3. Defensins of Grasses: A Systematic Review
Tatyana I Odintsova, Marina P Slezina, Ekaterina A Istomina Biomolecules. 2020 Jul 10;10(7):1029. doi: 10.3390/biom10071029.
The grass family (Poaceae) is one of the largest families of flowering plants, growing in all climatic zones of all continents, which includes species of exceptional economic importance. The high adaptability of grasses to adverse environmental factors implies the existence of efficient resistance mechanisms that involve the production of antimicrobial peptides (AMPs). Of plant AMPs, defensins represent one of the largest and best-studied families.
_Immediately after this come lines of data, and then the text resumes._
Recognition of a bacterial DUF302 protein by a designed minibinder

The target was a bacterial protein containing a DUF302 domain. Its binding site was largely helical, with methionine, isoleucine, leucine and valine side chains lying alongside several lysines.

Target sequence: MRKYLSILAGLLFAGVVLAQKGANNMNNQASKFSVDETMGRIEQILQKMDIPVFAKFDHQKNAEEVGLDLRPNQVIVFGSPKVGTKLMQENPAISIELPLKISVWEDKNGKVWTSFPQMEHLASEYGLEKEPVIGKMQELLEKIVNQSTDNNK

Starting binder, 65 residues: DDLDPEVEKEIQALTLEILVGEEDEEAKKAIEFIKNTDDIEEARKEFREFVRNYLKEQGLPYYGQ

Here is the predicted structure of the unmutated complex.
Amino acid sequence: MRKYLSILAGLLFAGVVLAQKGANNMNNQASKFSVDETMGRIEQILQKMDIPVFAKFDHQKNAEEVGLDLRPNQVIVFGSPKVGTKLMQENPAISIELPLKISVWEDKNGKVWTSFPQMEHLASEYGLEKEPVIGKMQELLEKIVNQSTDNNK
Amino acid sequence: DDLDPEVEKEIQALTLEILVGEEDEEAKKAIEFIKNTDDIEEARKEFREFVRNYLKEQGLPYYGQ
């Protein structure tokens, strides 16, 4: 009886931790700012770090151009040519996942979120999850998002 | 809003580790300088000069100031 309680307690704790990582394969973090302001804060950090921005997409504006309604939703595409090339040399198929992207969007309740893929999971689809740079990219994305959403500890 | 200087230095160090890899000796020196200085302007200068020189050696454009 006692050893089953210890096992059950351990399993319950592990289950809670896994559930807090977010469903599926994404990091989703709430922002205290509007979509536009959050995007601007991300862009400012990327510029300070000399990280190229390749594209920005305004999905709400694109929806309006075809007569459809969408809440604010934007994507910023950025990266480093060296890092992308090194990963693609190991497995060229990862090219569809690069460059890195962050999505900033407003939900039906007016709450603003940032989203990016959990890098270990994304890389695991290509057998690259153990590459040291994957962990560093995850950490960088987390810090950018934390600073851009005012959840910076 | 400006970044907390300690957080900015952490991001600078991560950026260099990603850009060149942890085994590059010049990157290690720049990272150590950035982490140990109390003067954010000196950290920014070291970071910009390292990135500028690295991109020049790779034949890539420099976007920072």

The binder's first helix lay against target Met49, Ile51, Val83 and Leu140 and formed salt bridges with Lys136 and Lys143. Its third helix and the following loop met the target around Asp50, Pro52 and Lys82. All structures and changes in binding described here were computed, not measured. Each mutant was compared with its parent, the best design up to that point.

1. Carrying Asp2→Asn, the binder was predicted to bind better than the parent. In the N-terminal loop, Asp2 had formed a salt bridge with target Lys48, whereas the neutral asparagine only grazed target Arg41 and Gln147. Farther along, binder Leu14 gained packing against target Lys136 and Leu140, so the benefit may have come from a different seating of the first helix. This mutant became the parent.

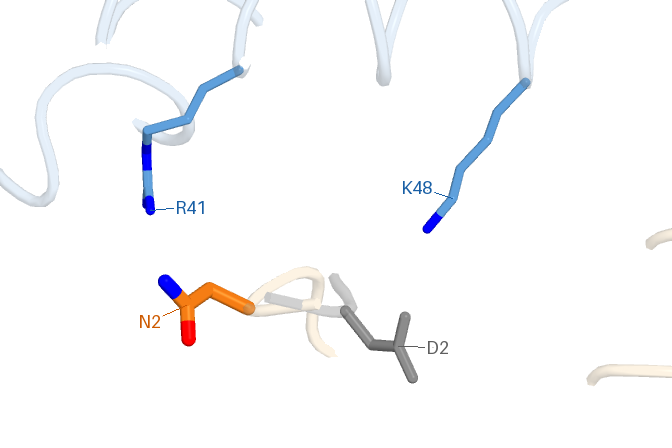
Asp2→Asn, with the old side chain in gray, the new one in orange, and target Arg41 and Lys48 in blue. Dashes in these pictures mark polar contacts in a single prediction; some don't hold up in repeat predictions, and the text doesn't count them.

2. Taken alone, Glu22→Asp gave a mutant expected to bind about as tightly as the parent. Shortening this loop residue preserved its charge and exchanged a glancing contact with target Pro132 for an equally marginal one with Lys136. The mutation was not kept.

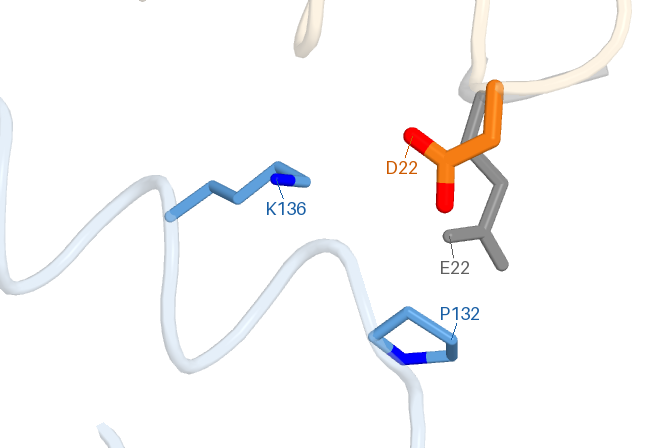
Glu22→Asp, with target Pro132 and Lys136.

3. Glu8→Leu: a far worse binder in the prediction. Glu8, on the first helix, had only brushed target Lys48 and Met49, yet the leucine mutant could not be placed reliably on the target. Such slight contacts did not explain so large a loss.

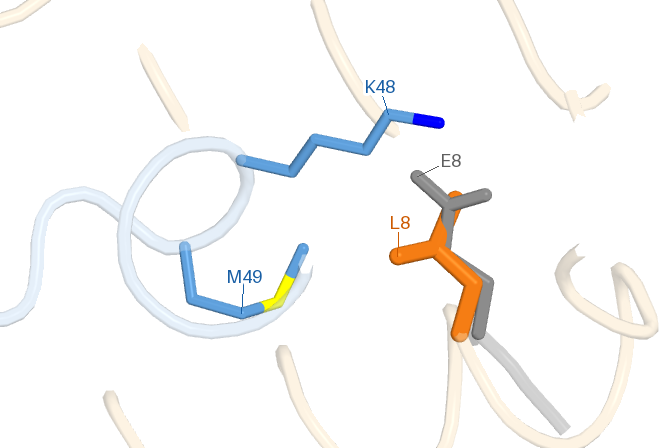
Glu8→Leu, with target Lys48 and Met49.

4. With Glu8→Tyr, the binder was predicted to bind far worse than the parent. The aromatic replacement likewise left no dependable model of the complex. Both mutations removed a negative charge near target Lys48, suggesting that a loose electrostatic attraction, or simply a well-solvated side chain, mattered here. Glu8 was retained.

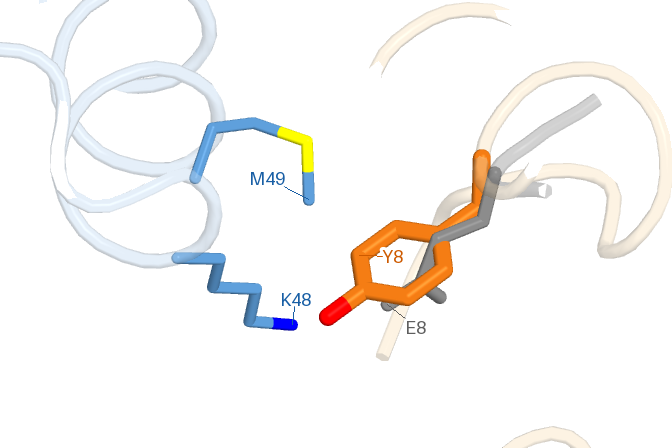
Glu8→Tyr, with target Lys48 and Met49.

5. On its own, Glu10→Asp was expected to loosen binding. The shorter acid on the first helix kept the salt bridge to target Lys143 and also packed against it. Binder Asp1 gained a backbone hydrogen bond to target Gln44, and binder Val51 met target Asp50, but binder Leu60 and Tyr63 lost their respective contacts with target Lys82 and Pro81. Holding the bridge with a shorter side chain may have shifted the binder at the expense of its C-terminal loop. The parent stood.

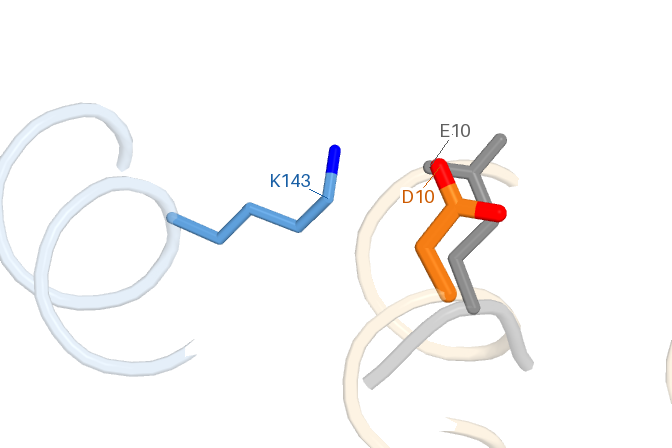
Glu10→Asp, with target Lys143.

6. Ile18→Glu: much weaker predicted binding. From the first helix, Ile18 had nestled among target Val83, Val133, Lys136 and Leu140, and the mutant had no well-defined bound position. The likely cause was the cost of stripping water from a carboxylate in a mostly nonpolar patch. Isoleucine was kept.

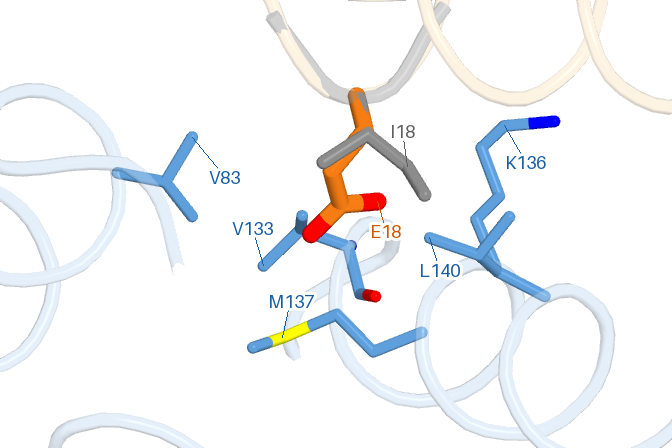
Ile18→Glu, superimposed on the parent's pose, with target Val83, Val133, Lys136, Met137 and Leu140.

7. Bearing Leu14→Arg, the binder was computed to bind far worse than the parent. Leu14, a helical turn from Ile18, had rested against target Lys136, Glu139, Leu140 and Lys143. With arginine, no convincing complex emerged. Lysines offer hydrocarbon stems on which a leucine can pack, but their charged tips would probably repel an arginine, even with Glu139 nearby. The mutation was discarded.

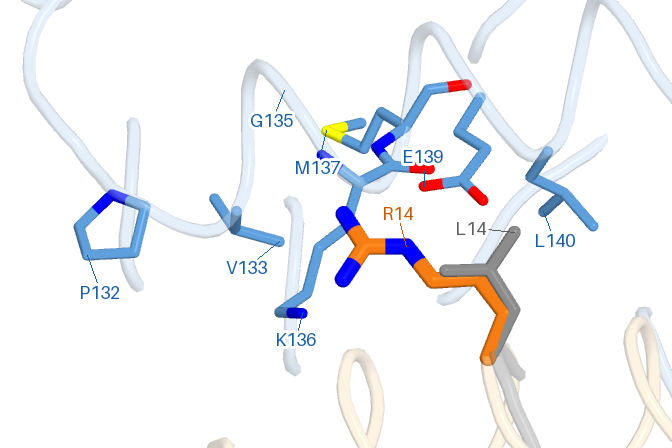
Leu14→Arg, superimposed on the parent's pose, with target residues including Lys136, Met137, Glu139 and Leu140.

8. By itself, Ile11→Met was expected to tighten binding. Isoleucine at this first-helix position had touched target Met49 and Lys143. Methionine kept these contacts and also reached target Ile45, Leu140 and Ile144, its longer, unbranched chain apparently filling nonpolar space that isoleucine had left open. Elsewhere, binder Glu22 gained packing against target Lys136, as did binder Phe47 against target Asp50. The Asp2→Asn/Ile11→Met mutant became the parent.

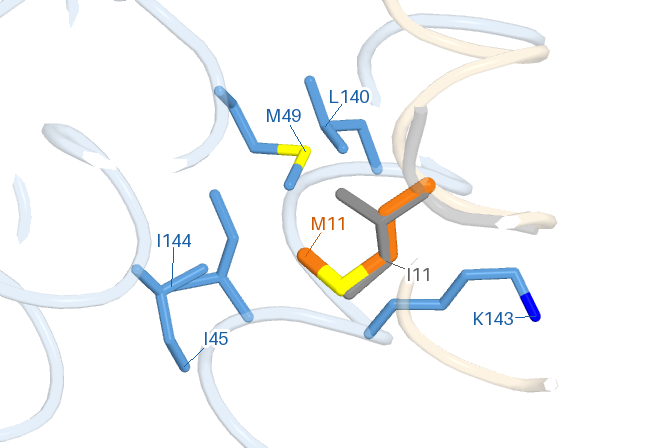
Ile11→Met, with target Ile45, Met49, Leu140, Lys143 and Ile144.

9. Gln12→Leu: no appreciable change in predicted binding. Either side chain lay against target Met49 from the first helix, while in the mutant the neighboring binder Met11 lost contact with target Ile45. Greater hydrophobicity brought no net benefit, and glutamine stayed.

Although wheat and barley seed γ-thionins were the first defensins isolated from plants, the functional characterization of grass defensins is still in its infancy. In this review, we summarize the current knowledge of the characterized defensins from cultivated and selected wild-growing grasses. For each species, isolation of defensins or production by heterologous expression, peptide structure, biological activity, and structure-function relationship are described, along with the gene expression data. We also provide our results on in silico mining of defensin-like sequences in the genomes of all described grass species and discuss their potential functions. The data presented will form the basis for elucidation of the mode of action of grass defensins and high adaptability of grasses to environmental stress and will provide novel potent molecules for practical use in medicine and agriculture.